這才沒幾天,但她再次看到這個名字,內心已經能做到毫無波瀾了。
南站沒有建地下停車場,計程車等待區都在室外,離出站口大概幾百米的距離,拐過彎,姜至先聞到一陣香甜濃郁的烤紅薯味,讓人口水瘋狂分泌。
幾個人正往進站口的方向走,手裡拿著熱氣騰騰的烤紅薯,橙黃果肉粉糯,冒著甜滋滋的紅薯蜜。
胃裡一陣抽動,姜至收回目光,加快步伐。
按照在路上預先做好的計劃,她本打算下了高鐵立馬就去坐客車到縣裡,不管多晚,先安頓好自己再說,但沒想到這次走長途讓她體力迅速告罄,只想趕緊找個地方先填飽肚子暖和暖和。

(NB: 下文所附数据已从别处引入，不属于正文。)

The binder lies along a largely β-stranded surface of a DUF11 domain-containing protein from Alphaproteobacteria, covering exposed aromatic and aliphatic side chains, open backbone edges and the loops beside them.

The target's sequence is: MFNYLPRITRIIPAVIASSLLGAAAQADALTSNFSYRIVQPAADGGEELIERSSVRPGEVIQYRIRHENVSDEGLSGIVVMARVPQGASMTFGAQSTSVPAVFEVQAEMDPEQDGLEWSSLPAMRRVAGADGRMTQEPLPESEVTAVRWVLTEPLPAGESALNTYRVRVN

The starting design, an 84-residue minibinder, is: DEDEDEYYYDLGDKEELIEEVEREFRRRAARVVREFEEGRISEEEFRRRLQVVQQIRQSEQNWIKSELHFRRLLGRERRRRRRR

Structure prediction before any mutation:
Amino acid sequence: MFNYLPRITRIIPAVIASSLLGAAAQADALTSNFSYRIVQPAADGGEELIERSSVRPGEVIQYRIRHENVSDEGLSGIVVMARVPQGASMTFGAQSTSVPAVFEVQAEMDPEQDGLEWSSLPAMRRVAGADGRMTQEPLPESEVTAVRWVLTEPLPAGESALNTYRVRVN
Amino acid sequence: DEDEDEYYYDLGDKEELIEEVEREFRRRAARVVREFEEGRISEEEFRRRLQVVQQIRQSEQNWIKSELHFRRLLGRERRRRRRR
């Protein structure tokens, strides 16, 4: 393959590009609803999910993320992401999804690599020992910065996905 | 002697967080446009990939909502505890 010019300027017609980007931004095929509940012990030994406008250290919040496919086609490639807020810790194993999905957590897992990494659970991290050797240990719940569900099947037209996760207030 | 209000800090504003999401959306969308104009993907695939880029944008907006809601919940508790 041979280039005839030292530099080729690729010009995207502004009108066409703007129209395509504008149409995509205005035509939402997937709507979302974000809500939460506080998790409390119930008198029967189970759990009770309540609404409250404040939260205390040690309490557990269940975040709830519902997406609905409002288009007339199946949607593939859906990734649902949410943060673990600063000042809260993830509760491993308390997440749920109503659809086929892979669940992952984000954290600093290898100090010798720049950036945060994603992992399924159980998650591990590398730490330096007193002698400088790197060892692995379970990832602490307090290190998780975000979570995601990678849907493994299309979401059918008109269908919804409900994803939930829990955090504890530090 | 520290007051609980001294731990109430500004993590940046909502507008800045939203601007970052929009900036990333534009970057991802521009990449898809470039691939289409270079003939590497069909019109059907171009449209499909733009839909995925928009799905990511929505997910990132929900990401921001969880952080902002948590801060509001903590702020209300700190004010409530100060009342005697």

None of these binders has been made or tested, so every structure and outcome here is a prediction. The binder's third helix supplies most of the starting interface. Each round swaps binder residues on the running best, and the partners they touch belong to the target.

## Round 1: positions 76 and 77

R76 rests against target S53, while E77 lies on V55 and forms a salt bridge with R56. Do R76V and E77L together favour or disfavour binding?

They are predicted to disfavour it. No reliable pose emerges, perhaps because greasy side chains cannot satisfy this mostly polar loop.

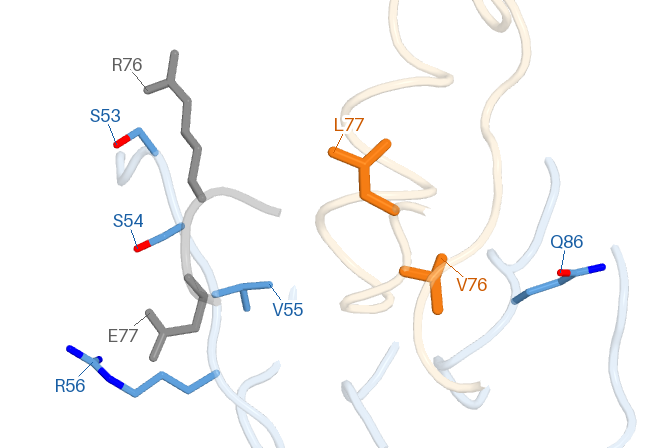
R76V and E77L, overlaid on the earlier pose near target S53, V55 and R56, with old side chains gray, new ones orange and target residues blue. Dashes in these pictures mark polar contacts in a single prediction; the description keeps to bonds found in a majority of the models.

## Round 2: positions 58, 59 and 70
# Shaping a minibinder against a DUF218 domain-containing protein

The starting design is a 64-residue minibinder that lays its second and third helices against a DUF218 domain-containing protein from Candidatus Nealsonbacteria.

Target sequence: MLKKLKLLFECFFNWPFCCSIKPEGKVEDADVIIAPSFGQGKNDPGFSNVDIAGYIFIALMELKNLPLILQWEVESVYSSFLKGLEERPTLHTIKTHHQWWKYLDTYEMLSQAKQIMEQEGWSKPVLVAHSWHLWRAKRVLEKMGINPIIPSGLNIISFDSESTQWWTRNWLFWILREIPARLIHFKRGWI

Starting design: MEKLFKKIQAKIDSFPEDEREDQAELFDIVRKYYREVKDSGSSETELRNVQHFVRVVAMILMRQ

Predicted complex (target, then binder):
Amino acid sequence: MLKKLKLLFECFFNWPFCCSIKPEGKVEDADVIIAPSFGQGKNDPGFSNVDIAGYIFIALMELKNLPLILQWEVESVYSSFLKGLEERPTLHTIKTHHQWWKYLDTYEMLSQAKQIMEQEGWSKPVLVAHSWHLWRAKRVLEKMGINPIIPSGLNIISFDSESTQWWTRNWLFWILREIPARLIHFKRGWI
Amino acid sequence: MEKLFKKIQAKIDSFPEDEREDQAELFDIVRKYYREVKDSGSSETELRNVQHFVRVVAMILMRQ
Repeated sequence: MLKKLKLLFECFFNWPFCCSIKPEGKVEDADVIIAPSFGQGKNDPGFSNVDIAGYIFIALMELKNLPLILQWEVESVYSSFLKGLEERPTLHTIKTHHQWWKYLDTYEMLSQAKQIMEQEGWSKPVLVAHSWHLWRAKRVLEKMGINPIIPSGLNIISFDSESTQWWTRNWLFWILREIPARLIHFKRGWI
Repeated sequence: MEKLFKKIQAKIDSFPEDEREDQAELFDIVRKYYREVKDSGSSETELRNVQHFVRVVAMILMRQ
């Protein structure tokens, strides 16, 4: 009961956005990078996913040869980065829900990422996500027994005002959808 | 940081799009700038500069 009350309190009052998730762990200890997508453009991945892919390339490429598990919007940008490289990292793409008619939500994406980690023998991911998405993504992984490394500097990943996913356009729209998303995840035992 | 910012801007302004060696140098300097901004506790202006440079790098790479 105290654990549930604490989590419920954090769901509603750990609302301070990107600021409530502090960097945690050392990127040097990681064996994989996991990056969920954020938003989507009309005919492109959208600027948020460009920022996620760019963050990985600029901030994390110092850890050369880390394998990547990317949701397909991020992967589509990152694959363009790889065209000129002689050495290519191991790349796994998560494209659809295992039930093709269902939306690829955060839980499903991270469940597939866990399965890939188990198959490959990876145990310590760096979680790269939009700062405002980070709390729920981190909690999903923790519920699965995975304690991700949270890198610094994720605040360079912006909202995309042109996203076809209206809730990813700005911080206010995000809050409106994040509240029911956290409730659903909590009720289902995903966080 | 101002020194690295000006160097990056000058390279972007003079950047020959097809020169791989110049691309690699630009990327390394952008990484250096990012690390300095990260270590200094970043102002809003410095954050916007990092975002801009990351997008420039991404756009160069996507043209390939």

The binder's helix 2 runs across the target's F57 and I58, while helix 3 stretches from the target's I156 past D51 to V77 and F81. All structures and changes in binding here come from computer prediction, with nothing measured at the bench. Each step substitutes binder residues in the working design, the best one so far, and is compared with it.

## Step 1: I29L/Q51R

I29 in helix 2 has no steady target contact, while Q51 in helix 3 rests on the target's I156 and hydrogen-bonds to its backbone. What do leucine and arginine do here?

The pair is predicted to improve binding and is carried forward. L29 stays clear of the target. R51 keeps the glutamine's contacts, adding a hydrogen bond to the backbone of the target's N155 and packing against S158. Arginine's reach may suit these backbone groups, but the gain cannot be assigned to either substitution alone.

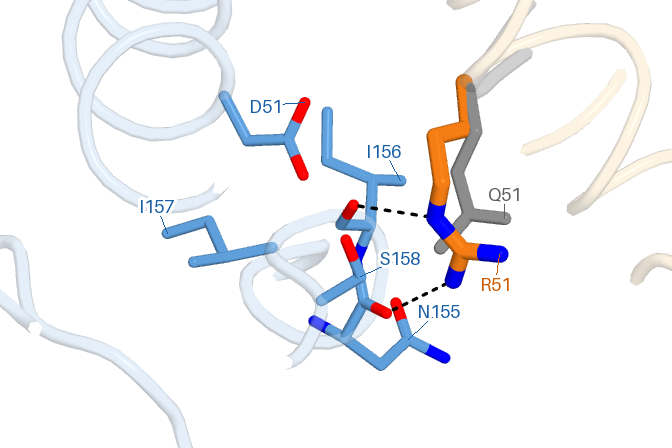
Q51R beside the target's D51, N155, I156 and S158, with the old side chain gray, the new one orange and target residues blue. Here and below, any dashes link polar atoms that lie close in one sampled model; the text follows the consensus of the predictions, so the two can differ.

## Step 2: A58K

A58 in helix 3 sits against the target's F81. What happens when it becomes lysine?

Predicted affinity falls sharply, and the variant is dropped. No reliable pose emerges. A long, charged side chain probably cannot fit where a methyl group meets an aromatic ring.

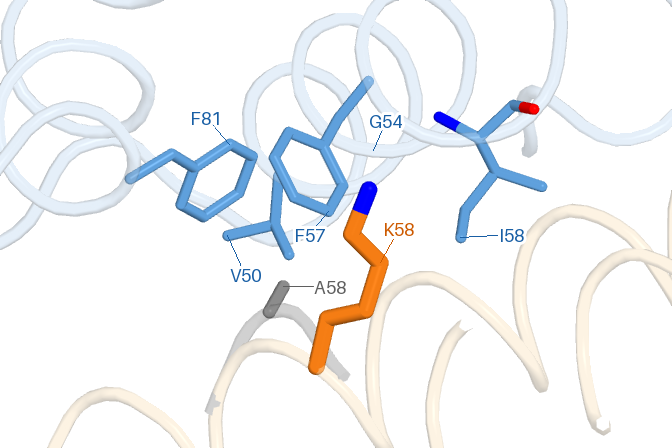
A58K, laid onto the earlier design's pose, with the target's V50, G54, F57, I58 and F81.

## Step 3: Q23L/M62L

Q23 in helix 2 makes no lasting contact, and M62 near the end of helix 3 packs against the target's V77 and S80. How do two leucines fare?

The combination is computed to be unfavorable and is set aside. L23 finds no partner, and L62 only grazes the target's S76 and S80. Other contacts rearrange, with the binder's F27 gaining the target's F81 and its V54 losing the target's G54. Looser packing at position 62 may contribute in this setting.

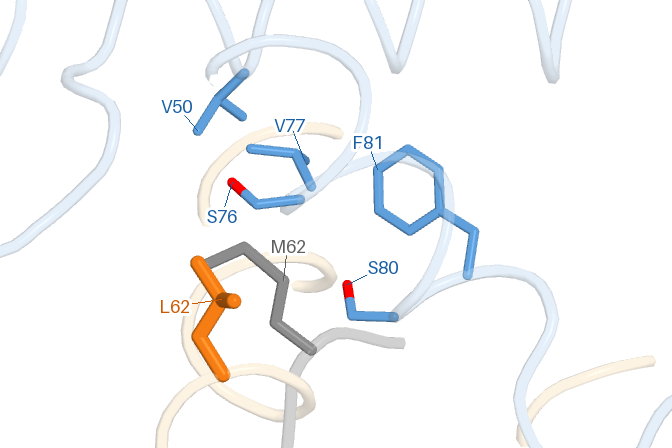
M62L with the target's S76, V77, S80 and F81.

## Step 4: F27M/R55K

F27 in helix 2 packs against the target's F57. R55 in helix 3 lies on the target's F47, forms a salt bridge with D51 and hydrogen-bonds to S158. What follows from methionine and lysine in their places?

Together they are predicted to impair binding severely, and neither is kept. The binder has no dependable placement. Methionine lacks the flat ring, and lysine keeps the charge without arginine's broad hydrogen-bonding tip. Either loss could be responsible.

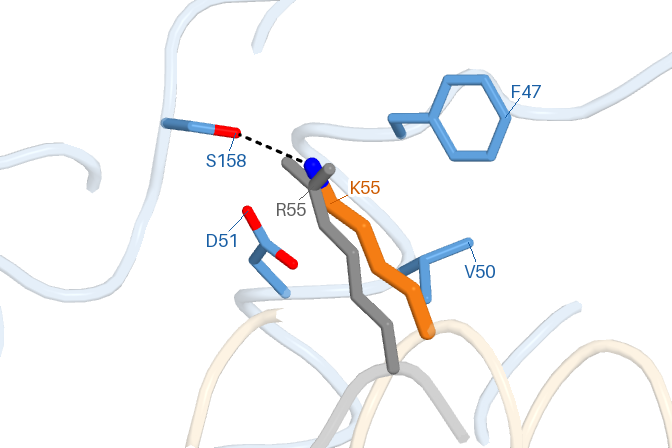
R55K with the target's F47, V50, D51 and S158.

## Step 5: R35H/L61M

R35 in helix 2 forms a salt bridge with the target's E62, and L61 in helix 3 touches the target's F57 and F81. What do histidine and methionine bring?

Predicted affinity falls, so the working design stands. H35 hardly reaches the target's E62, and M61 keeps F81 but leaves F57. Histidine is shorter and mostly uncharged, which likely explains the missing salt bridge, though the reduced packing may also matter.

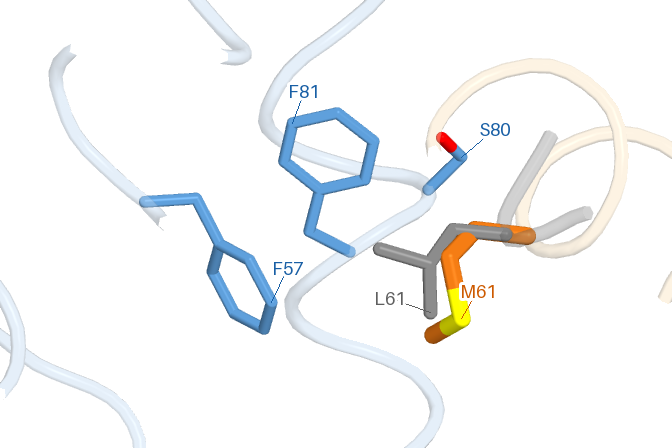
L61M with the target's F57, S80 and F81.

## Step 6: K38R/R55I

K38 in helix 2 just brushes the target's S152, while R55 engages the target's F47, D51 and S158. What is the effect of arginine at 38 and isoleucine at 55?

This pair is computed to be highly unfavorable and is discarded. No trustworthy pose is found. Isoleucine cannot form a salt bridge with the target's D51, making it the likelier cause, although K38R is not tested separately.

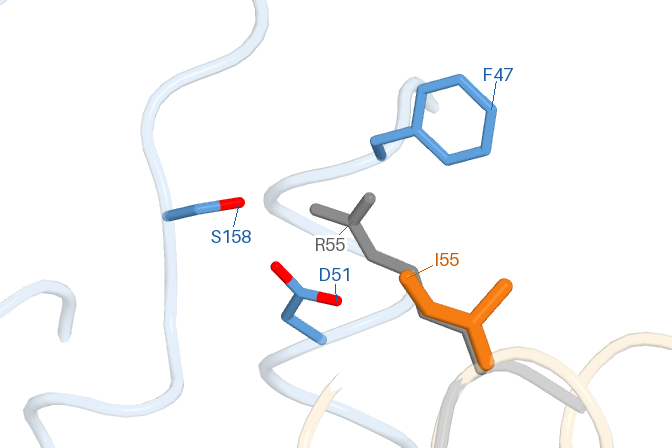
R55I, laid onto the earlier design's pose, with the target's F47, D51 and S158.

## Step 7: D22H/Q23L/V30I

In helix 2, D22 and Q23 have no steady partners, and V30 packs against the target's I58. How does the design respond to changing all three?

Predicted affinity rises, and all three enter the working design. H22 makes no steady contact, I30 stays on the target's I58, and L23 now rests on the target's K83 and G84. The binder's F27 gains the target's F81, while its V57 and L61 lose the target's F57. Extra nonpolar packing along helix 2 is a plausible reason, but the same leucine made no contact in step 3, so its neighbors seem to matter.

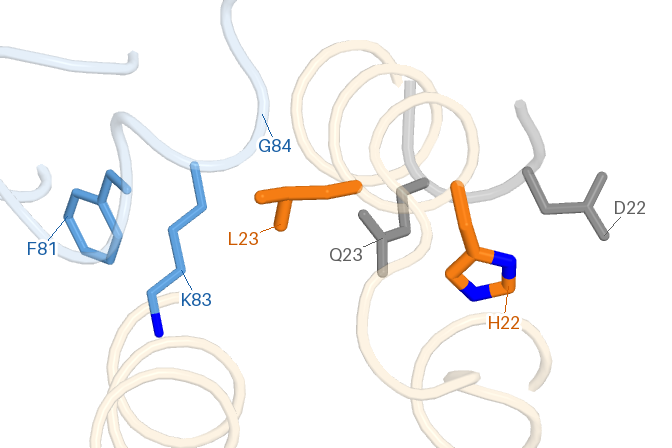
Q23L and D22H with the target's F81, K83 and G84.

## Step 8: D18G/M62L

今晚到站的人雖然不算太多,但或許是天氣太冷路面有冰,運營的計程車很少,姜至等了很長時間才排上一輛計程車,往後備箱放好行李打開后座車門,又猛然想起來還忘了帶一個非常重要的東西——
口罩。
車上說不清具體到底是什麼味道,劣質皮革坐墊的味道混著汗臭味和濃重的煙味,還沒坐上車,撲面而來的複雜氣息往鼻息里一鑽,姜至喉嚨一緊,差點要吐出來,本就蒼白的臉色愈加難看,什麼東西也不想吃了,飢餓的感覺全都跑空。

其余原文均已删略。